Notice that Texas appears to be tilted to the right slightly. This occurs because the Central Meridian of the projection used is 96ºW, which would appear as a vertical line in the display if it were shown. Regions to the West of this meridian (most of Texas) appear tilted to the right while those to the East of this meridian appear tilted to the left.
Step 7 / Texas in the Texas Centric Mapping System
In order to present a pleasing map of Texas, and to minimize distortion of distance in State-wide maps, the Texas State GIS Committee, has approved a standard projection of Texas called the Texas Centric Mapping System (see for details. There are two variations on this projection, one in Lambert Conformal Conic coordinates and the other in Albers Equal Area coordinates. We’ll use the Albers Equal Area version since that works best for water resources computations that require true earth area to be preserved in map projections. The definition of this projection is:
Datum: North American Datum of 1983 (NAD83)
Ellipsoid: Geodetic Reference System of 1980 (GRS80)
Map units: meters
Central Meridian: 100°W (-100.0000)
Latitude of Origin: 18° N (18.0000)
Standard Parallel 1: 27° 30´ N (27.5000)
Standard Parallel 2: 35° N (35.0000)
False Easting: 1500000
False Northing: 6000000
This means the standard parallels where the cone cuts the earth's surface are located at about 1/6 of the distance from the top and bottom of the State, respectively, and that the origin of the coordinate system (at the intersection of the Central Meridian and the Reference Latitude) is to the South of Texas in the Gulf of Mexico, to which the coordinates (x, y) = (1500000, 6000000) meters is assigned so that the (x, y) coordinates of all locations in the State will be positive.
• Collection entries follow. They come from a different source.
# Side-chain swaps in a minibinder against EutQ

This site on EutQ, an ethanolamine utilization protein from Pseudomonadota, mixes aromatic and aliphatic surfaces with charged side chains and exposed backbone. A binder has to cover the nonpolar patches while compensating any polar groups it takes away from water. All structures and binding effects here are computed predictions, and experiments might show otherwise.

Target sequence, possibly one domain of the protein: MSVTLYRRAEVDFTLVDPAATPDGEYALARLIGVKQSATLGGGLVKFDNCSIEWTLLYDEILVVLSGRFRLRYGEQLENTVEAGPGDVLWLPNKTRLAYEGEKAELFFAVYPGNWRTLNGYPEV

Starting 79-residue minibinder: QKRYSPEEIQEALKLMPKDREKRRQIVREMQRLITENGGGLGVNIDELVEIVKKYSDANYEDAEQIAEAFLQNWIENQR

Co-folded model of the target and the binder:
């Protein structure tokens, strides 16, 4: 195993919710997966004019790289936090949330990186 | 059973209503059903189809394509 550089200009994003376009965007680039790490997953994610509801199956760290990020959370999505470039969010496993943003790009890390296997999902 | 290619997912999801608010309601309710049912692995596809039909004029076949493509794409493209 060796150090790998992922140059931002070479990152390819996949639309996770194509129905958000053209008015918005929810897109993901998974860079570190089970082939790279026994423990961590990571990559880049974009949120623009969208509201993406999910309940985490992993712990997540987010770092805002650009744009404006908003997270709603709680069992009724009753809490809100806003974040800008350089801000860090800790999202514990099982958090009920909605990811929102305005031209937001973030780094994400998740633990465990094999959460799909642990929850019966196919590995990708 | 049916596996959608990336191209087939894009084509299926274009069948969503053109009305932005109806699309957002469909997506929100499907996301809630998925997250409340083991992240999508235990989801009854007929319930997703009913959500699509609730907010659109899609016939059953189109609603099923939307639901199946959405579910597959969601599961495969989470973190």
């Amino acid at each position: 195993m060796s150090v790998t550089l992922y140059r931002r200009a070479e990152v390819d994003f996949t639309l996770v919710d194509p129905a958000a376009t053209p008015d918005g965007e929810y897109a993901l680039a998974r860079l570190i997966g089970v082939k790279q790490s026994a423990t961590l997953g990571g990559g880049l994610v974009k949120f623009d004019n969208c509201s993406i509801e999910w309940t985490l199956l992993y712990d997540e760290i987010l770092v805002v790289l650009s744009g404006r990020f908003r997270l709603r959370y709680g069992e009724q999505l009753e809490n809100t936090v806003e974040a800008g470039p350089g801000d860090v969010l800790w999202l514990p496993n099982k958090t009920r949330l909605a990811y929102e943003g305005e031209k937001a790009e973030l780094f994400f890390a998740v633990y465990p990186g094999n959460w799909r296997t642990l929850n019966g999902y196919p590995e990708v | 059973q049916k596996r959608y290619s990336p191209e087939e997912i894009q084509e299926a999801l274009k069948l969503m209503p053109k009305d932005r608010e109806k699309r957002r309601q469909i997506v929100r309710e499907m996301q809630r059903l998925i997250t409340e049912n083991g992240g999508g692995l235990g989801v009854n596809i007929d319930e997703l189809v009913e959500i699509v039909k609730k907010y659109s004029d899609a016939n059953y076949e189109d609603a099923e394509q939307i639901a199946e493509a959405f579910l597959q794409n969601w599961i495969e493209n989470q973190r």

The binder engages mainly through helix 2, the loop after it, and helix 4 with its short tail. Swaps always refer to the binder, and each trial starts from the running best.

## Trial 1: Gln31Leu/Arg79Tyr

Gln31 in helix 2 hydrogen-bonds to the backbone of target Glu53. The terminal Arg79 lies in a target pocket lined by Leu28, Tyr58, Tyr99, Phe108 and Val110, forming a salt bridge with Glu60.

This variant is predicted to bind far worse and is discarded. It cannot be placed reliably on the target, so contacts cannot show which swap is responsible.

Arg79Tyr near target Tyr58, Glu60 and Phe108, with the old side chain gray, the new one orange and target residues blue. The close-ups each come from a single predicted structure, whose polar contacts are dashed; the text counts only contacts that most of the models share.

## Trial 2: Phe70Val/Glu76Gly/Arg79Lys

1. Create a new data frame, copy and paste Latlong and Counties to it from the previous view. Double-click on the data frame name and rename it Texas Centric 35.0. Click on the Coordinate System tab. With the <custom> folder highlighted select the New… button on the right to create a new Projected Coordinate System. Fill out the parameters with the values given above. You also have to select a Geographic Coordinate System to specify the earth datum. Select North American/North American Datum 1983.
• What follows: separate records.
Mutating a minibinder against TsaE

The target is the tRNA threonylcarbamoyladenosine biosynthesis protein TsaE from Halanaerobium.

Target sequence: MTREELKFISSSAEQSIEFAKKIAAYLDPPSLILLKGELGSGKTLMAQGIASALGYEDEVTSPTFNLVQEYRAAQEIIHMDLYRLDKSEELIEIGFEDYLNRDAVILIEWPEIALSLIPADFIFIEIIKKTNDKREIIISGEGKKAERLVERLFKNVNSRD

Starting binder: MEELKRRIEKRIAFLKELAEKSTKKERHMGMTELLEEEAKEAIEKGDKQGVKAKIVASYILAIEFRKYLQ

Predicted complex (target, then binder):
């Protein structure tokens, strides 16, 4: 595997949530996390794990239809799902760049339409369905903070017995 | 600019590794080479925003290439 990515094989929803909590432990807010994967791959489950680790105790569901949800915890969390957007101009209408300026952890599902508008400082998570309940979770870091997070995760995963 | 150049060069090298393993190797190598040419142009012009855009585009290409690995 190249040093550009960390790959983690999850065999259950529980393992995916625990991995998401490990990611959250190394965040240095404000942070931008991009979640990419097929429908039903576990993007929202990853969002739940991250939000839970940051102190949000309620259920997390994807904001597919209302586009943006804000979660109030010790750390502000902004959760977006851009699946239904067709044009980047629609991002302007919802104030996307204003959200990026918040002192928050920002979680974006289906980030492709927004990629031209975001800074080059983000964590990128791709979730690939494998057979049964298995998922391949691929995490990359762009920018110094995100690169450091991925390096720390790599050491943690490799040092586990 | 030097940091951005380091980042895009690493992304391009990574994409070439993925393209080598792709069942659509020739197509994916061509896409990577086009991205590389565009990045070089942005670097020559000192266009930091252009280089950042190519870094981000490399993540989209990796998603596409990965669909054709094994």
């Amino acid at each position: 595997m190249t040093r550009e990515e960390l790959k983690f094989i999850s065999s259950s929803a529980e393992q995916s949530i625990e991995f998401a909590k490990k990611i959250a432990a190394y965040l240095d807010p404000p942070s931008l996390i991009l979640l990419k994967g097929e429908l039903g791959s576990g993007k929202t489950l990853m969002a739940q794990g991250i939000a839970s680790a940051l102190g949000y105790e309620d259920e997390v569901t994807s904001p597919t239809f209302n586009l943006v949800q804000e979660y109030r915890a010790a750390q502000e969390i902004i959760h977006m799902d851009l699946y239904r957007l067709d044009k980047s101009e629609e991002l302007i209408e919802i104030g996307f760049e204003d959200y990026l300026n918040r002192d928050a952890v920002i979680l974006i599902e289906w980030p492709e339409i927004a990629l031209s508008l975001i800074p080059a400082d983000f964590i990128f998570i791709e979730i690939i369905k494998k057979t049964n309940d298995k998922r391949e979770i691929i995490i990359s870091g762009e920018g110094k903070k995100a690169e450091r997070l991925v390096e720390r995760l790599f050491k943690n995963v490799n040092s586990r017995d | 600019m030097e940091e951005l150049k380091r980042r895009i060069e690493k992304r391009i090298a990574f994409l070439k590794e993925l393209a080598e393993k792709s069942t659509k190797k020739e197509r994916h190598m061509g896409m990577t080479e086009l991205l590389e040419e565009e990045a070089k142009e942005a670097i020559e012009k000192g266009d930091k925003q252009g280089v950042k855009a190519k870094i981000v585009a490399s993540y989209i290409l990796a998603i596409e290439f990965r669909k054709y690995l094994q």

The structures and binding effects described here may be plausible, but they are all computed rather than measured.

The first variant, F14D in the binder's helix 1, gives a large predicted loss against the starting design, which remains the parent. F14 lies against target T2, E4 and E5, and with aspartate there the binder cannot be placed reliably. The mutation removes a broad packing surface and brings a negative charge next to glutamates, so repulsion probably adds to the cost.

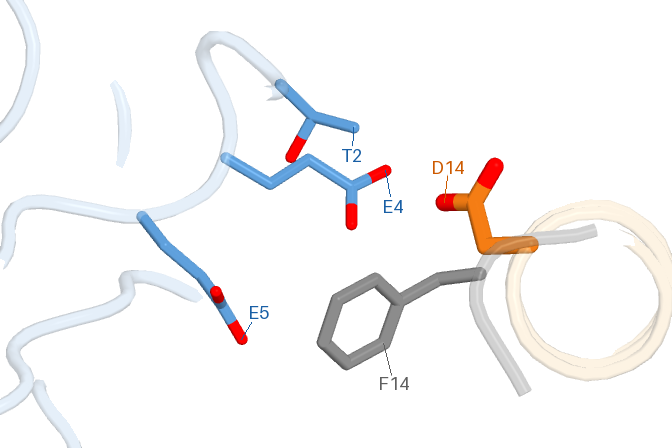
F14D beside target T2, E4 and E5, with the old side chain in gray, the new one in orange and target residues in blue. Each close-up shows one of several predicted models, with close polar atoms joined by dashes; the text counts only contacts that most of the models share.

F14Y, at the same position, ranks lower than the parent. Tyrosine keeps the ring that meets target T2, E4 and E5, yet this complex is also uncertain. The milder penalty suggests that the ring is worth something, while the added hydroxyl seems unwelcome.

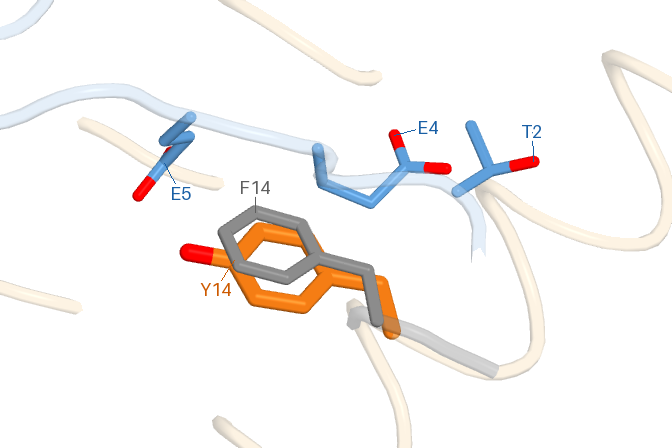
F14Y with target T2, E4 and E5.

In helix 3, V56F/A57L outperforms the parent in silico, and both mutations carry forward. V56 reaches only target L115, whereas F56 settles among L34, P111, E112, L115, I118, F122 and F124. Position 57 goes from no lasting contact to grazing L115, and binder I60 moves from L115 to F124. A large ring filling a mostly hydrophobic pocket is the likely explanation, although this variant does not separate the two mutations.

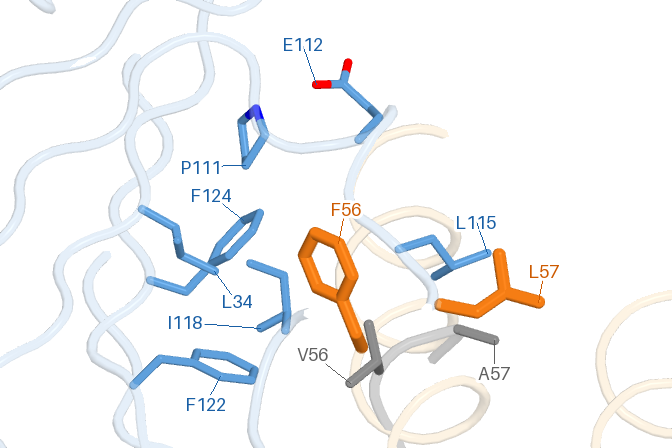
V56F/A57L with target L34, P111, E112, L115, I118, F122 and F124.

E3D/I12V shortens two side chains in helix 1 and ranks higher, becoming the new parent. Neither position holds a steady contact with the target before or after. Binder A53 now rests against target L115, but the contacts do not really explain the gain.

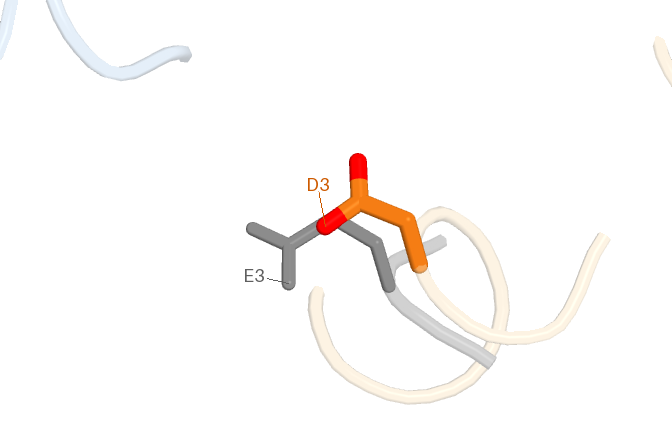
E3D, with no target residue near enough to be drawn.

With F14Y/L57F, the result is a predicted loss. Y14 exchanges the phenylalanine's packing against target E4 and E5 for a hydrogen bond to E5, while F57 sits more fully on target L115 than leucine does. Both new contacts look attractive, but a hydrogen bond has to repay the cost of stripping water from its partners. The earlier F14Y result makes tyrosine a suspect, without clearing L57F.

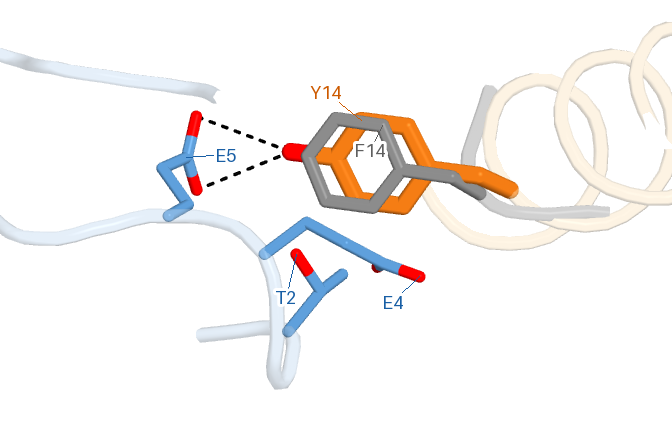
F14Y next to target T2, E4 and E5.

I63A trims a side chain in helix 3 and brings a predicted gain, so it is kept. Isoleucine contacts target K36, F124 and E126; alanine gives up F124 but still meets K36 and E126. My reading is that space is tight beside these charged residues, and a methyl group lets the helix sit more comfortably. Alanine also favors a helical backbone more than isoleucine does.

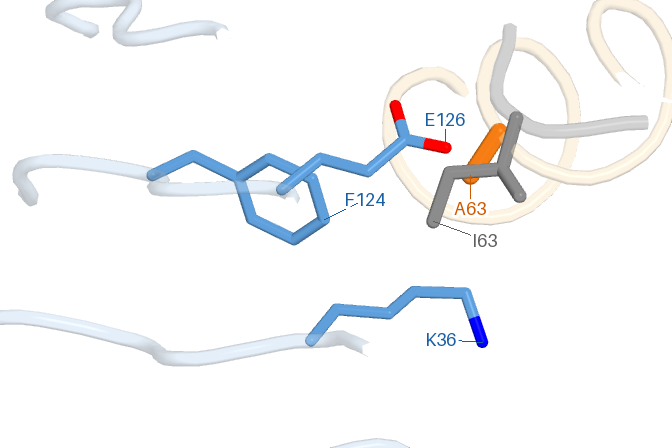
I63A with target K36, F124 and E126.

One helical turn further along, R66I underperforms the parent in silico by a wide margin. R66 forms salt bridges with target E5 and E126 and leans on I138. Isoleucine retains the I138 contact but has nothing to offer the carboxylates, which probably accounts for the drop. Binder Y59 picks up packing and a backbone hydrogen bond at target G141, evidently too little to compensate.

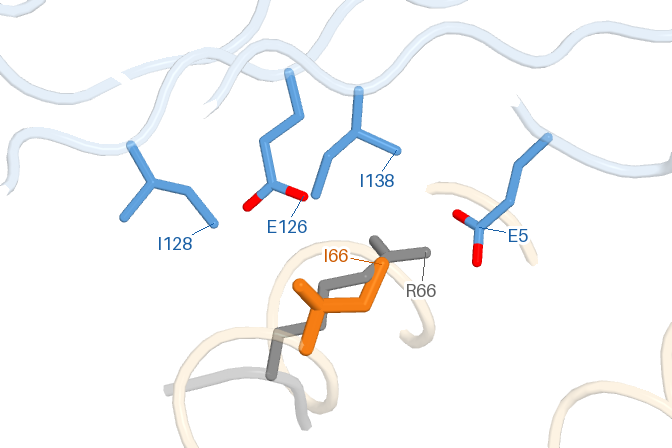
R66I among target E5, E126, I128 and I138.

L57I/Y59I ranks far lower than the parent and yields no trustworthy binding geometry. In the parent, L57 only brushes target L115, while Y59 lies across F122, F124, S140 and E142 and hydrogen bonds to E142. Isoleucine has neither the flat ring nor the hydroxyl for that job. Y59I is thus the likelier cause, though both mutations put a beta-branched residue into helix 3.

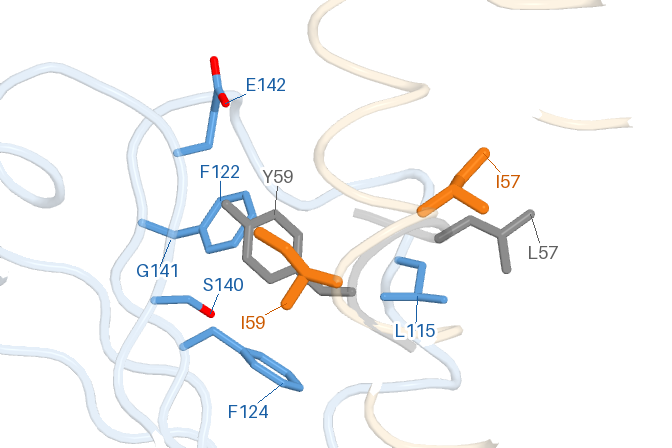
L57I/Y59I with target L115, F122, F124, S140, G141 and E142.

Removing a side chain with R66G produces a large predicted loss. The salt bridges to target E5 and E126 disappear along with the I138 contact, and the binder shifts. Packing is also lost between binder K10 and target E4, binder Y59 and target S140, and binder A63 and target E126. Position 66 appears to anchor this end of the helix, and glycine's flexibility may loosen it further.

2. Click both OKs in the two dialog box and you'll see the map of Texas transformed to a nice upright appearance, the Texas Centric Mapping System. Zoom into the state of Texas.

Step 8 / Texas in Universal Transverse Mercator (UTM) Projection
The Universal Transverse Mercator projection is actually a family of projections, each having in common the fact that they are Transverse Mercator projections produced by folding a horizontal cylinder around the earth. The term transverse arises from the fact that the axis of the cylinder is perpendicular or transverse to the axis of rotation of the earth. In the Universal Transverse Mercator coordinate system, the earth is divided into 60 zones, each 6° of longitude in width, and the Transverse Mercator projection is applied to each zone along its centerline, that is, the cylinder touches the earth's surface along the midline of each zone so that no point in a given zone is more than 3° from the location where earth distance is truly preserved.